Skadden has also represented Japanese e-commerce company Mercari, one of the world’s largest C2C marketplace app providers, on its ¥130.7 billion (US$1.2b) IPO and listing in Tokyo. Mercari is Japan’s first unicorn, a startup with a valuation above US$1 billion. Trading commenced on June 19, 2018. Partner Kenji Taneda led the firm’s team in the transaction, which is the largest stock listing in Japan this year.

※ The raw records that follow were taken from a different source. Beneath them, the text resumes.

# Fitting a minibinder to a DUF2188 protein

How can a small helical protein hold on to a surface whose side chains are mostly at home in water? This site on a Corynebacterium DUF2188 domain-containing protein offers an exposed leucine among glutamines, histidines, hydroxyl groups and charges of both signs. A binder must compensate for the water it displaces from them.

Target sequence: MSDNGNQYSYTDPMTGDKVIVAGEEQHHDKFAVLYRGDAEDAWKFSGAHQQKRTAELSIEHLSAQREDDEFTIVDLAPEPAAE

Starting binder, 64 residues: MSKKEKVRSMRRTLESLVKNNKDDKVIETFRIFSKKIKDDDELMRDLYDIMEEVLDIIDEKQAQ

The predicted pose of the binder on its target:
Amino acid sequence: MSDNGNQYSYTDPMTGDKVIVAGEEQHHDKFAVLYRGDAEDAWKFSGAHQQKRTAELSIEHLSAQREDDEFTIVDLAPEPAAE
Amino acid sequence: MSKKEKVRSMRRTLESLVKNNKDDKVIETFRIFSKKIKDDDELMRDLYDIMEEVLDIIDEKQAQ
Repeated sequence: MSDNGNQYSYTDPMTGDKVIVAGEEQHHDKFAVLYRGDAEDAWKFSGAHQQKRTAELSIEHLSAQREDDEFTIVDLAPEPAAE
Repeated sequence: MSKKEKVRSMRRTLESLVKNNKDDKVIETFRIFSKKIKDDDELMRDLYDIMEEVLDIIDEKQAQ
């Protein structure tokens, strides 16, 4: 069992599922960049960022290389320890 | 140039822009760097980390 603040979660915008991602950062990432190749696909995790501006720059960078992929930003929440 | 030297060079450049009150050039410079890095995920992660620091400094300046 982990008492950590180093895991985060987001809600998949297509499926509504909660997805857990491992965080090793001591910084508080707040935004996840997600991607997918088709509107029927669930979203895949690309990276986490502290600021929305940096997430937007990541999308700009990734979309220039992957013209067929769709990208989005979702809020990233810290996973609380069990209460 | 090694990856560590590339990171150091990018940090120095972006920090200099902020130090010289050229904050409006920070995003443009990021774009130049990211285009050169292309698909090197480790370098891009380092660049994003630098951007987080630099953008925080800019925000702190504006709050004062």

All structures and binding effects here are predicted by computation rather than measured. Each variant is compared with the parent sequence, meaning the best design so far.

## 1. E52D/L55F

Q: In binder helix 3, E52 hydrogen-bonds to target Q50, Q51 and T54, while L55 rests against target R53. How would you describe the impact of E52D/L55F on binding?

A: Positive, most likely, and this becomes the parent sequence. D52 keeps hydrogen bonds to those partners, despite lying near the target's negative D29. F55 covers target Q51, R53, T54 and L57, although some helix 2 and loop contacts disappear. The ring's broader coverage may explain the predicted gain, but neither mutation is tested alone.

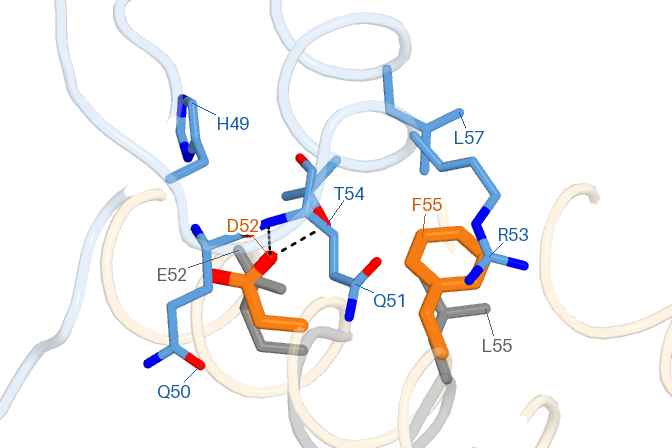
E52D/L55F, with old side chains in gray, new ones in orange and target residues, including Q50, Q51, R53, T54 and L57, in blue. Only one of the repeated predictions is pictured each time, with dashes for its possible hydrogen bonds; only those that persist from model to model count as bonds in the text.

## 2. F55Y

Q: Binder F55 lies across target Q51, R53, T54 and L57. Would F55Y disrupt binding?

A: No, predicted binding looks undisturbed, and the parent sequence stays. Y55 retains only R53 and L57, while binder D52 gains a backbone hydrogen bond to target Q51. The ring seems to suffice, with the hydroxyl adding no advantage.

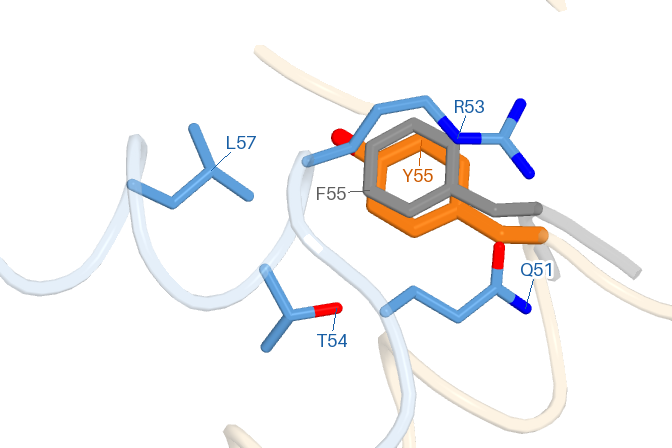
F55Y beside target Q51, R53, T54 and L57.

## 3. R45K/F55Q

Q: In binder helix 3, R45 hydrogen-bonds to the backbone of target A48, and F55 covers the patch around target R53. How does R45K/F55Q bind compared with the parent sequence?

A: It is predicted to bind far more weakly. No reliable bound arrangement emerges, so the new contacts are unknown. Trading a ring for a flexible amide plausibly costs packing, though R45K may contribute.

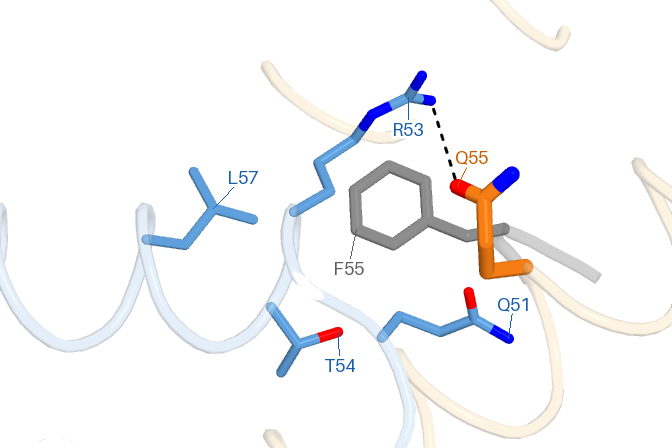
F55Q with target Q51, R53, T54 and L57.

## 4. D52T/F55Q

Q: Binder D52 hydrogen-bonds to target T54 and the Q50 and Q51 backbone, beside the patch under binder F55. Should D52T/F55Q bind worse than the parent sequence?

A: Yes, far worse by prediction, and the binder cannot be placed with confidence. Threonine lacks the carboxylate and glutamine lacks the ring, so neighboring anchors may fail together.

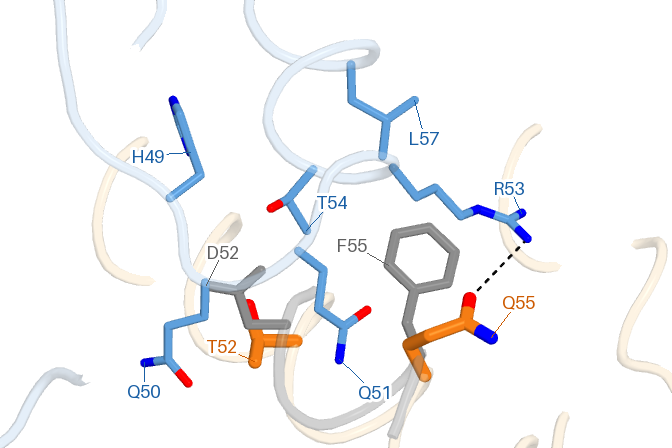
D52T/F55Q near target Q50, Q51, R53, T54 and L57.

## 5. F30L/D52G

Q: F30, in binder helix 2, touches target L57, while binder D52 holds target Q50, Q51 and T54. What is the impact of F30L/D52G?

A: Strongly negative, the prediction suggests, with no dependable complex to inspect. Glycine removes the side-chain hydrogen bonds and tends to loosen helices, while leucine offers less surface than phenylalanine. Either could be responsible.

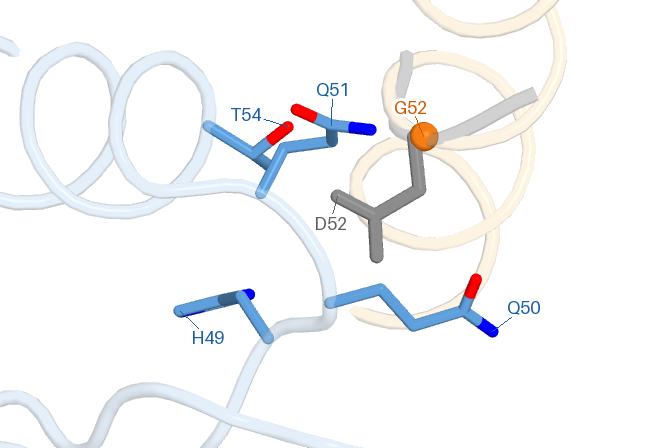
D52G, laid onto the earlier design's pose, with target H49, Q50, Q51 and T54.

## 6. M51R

TT&A has advised Guala Closures on the India law implications on Guala Closures (India) and Axiom Propack, its subsidiaries in India, regarding the acquisition of the share capital of Guala Closures by Italy-listed special purpose acquisition company Space4. Guala Closures is a leading player in the packaging sector, with global leadership in the production and distribution of closures for the spirits and wines sectors, and with a significant presence in the water, oils and pharmaceuticals closures market in Italy, as well as globally. The acquisition will be followed by a merger of Guala Closures with Space4 and the subsequent listing of the merged entity in Italy. Mumbai partner Feroz Dubash led the firm’s team in the transaction, which was valued at €600 million (US$700m) and was signed on April 16, 2018. Linklaters, led by Milan managing partner Andrea Arosio and corporate partner Giorgio Fantacchiotti, advised Guala Closures. Bonelli Erede Pappalardo (Milan), Freshfields Bruckhaus Deringer and Lombardi & Associates advised Space4.
WongPartnership is acting for Sembcorp on the proposed divestment of its Singapore medical waste division to TEE Medical Services, a 50-50 joint venture between TEE Infrastructure and Dymon Asia Capital’s (Singapore) private equity arm. Partners Tay Peng Cheng, Mark Choy, Angela Lim and Milton Toon are leading the firm’s team in the transaction.